Those facilities that are synthetic minor sources for HAP may
already have a title V permit for other reasons. For example they could
still be major sources for criteria pollutants, or may be subject to
NSPS. The title V exemption in subpart JJJJJJ does not affect the
applicability of title V under those other programs and facilities
required to obtain a title V permit under those other programs would
still be required to have a permit.
The presence of an exemption from title V permitting for synthetic
area sources under subpart JJJJJJ would still mean that synthetic area
sources would likely be subject to more stringent permitting and
monitoring requirements than natural area sources. In order for a
facility to be treated as a synthetic area source due to the
installation of controls, the facility still has a legal duty to use
the control equipment because the control equipment requirement must be
Federally enforceable. The use of the control is not optional and must
be continued.
Facilities that are synthetic minors because of add-on controls are
similar in size and sophistication to those that are natural area
sources and the added burden of obtaining and complying with a title V
permit would be disproportionate to any added environmental benefit,
after accounting for the relatively small size differences between
synthetic minor and natural area source facilities. The uncontrolled
emissions are generally on the same order of magnitude as the emissions
of natural area sources, and the facilities and owners are comparable
in size.
V. Technical Corrections and Clarifications
We are proposing several technical corrections. These amendments
are being proposed to correct inaccuracies and oversights that were
promulgated in the final rule.
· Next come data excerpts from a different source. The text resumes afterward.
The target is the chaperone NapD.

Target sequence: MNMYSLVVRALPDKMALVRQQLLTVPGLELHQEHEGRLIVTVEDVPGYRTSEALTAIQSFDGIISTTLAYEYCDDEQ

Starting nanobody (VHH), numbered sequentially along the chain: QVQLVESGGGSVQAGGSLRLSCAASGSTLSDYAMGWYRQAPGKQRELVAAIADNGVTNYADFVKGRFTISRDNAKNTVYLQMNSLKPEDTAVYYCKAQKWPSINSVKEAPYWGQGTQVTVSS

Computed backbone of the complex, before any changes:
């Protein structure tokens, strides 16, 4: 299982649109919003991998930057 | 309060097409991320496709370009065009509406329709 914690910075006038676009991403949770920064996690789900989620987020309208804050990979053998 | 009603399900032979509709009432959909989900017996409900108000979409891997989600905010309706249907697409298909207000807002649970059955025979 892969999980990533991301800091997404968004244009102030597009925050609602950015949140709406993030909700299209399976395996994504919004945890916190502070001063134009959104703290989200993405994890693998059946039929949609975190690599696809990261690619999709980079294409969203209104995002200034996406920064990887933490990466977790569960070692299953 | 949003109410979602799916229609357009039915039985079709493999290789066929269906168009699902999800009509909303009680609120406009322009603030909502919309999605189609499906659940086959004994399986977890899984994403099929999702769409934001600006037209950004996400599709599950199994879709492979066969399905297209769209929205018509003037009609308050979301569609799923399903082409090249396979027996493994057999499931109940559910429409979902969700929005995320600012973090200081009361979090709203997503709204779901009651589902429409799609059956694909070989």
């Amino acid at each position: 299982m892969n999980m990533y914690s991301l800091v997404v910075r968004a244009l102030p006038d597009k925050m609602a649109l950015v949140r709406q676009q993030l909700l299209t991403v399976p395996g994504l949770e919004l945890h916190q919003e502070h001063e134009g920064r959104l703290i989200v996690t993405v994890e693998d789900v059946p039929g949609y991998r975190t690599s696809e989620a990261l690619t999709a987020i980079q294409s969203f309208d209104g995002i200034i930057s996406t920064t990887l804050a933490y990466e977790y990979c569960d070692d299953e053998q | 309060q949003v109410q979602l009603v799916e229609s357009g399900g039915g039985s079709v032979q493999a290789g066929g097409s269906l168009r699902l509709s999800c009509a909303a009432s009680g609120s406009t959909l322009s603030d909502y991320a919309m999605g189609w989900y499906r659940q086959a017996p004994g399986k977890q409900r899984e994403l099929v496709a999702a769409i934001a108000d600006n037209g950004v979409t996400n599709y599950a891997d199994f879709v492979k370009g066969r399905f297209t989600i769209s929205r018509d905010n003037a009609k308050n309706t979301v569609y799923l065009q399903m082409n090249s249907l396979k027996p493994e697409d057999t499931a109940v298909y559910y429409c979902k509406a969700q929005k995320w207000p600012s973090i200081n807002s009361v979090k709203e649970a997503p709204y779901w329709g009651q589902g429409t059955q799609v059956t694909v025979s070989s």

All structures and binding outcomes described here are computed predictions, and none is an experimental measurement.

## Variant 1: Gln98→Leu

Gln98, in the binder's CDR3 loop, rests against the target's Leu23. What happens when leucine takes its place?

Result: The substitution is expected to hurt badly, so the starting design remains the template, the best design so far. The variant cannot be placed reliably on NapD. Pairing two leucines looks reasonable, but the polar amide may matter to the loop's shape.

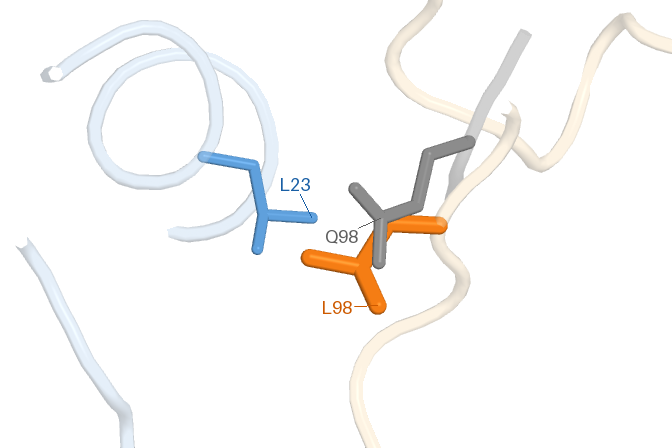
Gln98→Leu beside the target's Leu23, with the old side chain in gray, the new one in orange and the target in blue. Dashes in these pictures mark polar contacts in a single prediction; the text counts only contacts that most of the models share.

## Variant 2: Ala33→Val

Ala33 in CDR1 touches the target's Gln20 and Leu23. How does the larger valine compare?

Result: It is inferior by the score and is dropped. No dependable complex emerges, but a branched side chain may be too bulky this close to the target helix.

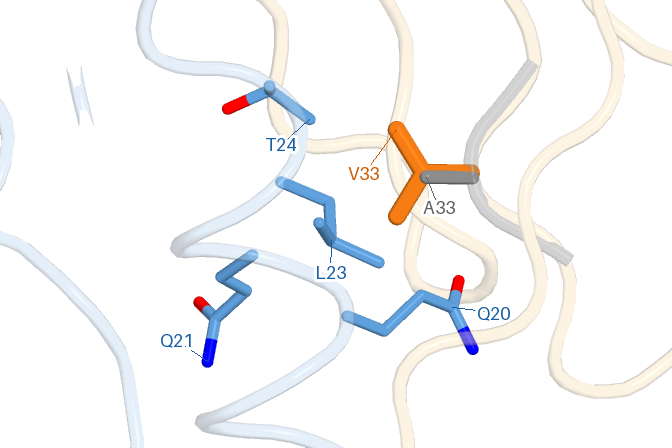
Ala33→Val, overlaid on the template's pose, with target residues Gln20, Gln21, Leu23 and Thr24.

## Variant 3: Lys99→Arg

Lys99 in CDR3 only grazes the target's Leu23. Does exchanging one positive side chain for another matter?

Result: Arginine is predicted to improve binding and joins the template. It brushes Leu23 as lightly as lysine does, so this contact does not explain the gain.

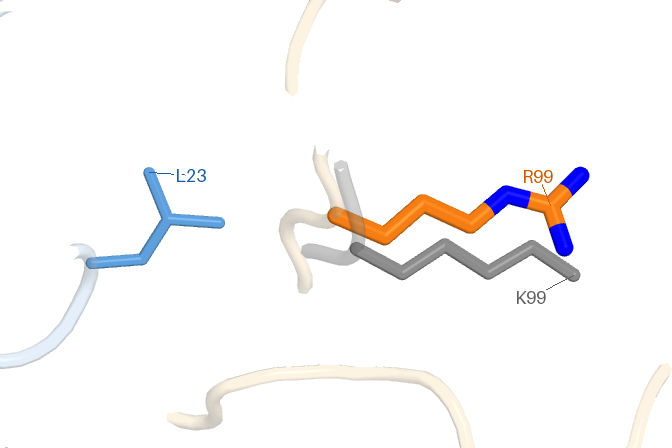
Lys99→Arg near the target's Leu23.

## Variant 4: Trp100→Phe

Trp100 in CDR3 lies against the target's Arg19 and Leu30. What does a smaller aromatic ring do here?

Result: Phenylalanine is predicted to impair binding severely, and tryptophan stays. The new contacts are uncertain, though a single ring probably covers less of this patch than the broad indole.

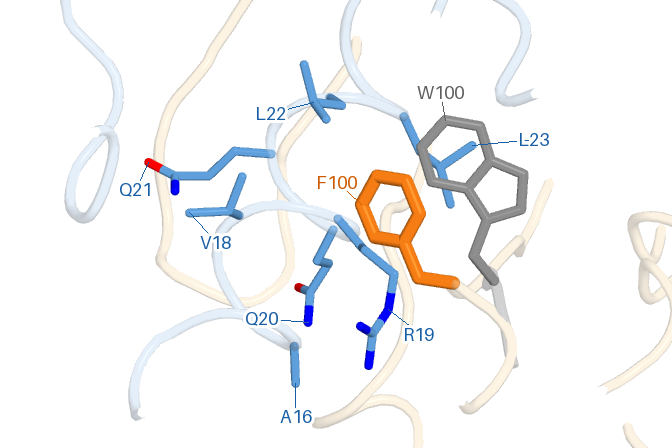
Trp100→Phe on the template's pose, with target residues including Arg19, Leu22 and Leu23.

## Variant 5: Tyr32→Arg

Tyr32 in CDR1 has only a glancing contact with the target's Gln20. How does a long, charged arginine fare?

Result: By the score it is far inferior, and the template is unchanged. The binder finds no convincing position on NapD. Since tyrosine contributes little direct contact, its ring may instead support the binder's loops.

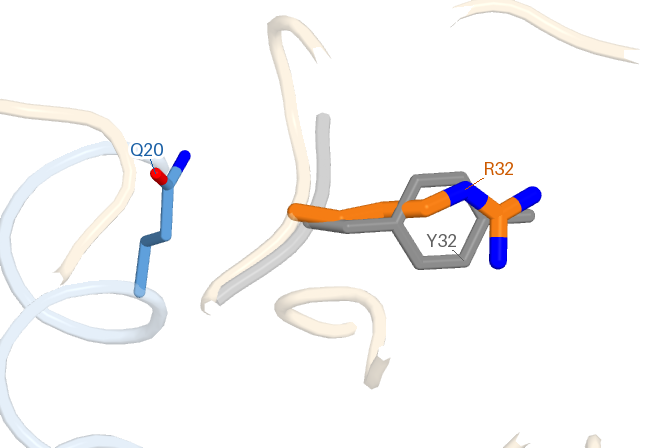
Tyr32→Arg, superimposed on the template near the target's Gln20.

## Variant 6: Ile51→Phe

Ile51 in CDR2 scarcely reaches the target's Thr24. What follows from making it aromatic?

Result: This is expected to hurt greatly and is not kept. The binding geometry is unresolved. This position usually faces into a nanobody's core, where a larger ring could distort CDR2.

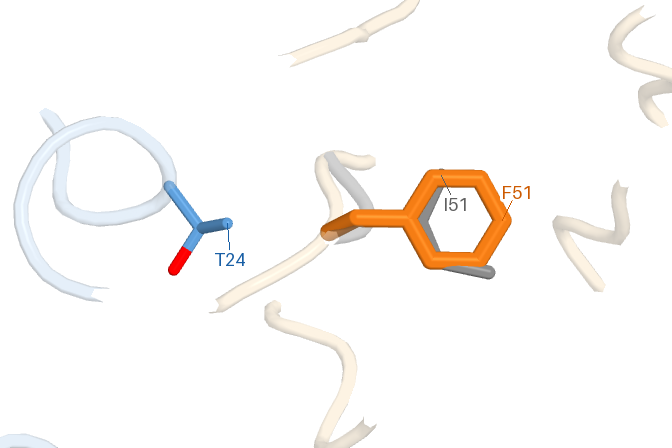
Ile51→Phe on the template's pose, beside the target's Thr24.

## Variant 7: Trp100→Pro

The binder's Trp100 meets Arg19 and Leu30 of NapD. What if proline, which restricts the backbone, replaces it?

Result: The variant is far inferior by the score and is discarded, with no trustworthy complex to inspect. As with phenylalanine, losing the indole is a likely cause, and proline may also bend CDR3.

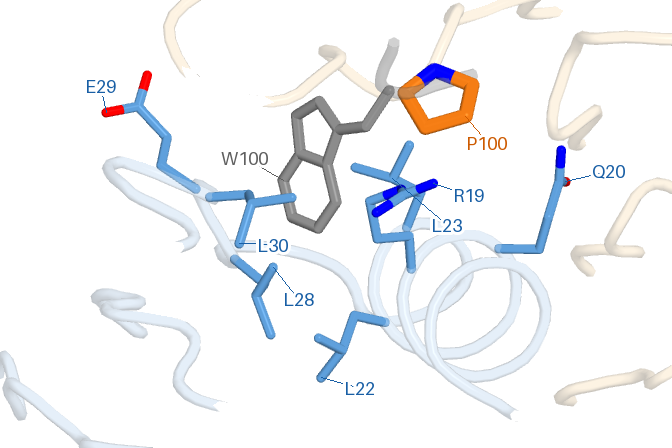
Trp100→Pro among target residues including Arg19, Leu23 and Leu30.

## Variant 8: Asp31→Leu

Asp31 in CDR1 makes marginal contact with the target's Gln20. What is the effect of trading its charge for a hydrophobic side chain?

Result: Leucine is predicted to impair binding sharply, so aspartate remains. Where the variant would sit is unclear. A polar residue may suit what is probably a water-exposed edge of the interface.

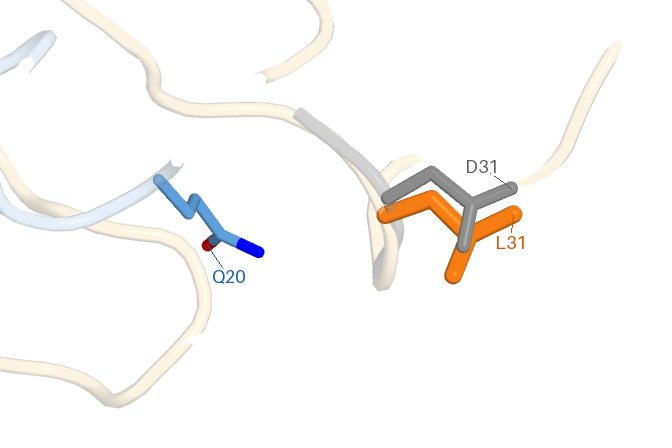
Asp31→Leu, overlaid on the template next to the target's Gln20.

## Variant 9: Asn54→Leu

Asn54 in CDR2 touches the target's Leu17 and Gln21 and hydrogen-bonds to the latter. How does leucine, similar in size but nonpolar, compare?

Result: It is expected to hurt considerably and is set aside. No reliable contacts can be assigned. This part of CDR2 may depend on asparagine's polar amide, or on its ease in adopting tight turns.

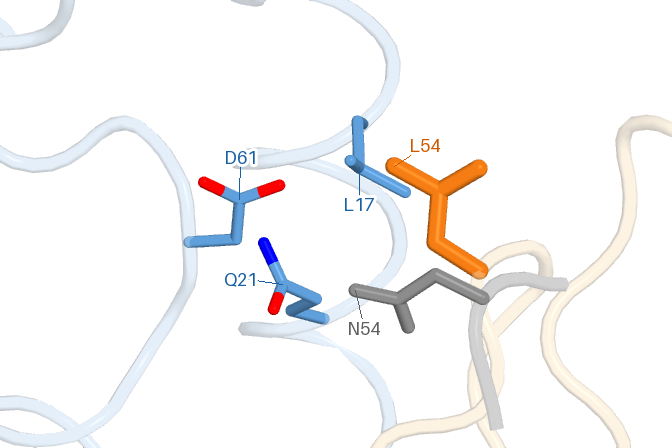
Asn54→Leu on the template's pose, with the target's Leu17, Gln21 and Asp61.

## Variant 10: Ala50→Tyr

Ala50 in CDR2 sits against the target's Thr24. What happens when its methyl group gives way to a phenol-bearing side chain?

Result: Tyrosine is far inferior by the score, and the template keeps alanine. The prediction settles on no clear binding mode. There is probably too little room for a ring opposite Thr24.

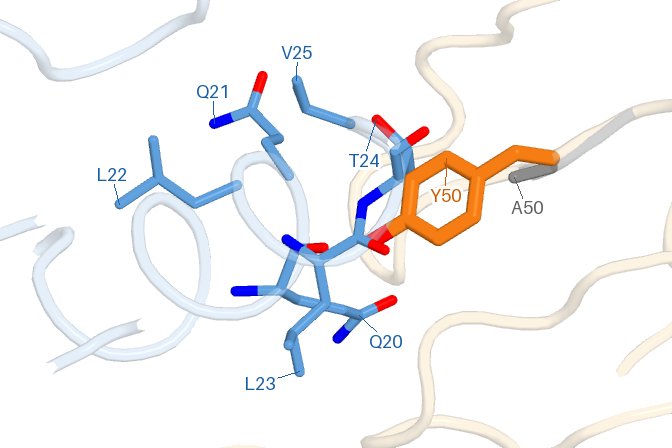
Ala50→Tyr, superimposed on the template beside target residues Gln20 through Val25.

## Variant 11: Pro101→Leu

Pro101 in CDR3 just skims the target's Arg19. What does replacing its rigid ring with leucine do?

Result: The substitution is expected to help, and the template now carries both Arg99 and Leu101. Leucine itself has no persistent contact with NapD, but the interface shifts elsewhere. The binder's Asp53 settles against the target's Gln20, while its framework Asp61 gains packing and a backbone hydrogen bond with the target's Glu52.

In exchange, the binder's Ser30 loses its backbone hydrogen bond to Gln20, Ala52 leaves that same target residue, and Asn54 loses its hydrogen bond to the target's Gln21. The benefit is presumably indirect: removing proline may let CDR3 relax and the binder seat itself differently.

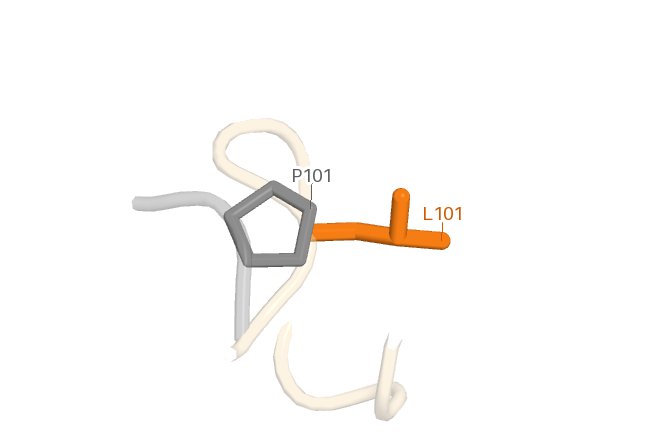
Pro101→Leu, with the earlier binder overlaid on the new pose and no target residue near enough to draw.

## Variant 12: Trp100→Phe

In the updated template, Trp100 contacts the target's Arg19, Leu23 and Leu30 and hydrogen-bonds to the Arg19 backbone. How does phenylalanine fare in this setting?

These proposed changes are summarized in
Table 1 of this preamble and described in more detail in the paragraphs
that follow.
[[Page 80539]]
Table 1--Miscellaneous Technical Corrections to 40 CFR Part 63, Subpart
JJJJJJ
------------------------------------------------------------------------
Section of subpart JJJJJJ Description of proposed correction
------------------------------------------------------------------------
40 CFR 63.11195................ Adding residential boilers and electric
boilers to the list of boilers not
subject to subpart JJJJJJ.
40 CFR 63.11195(c)............. Clarifying the language in this
paragraph to provide an exemption
stating ``unless such units do not
combust hazardous waste and combust
comparable fuels.''
40 CFR 63.11210................ Revising paragraph (d) and adding a new
paragraph (e) to clarify the dates by
which new and reconstructed affected
boilers need to demonstrate initial
compliance.
40 CFR 63.11210(g)............. Adding a new paragraph (g) to clarify
the dates by which affected boilers
that switch subcategories need to
demonstrate compliance.
40 CFR 63.11211(b)(2).......... Removing the second sentence of that
paragraph.
40 CFR 63.11220................ Removing paragraphs (b) through (d)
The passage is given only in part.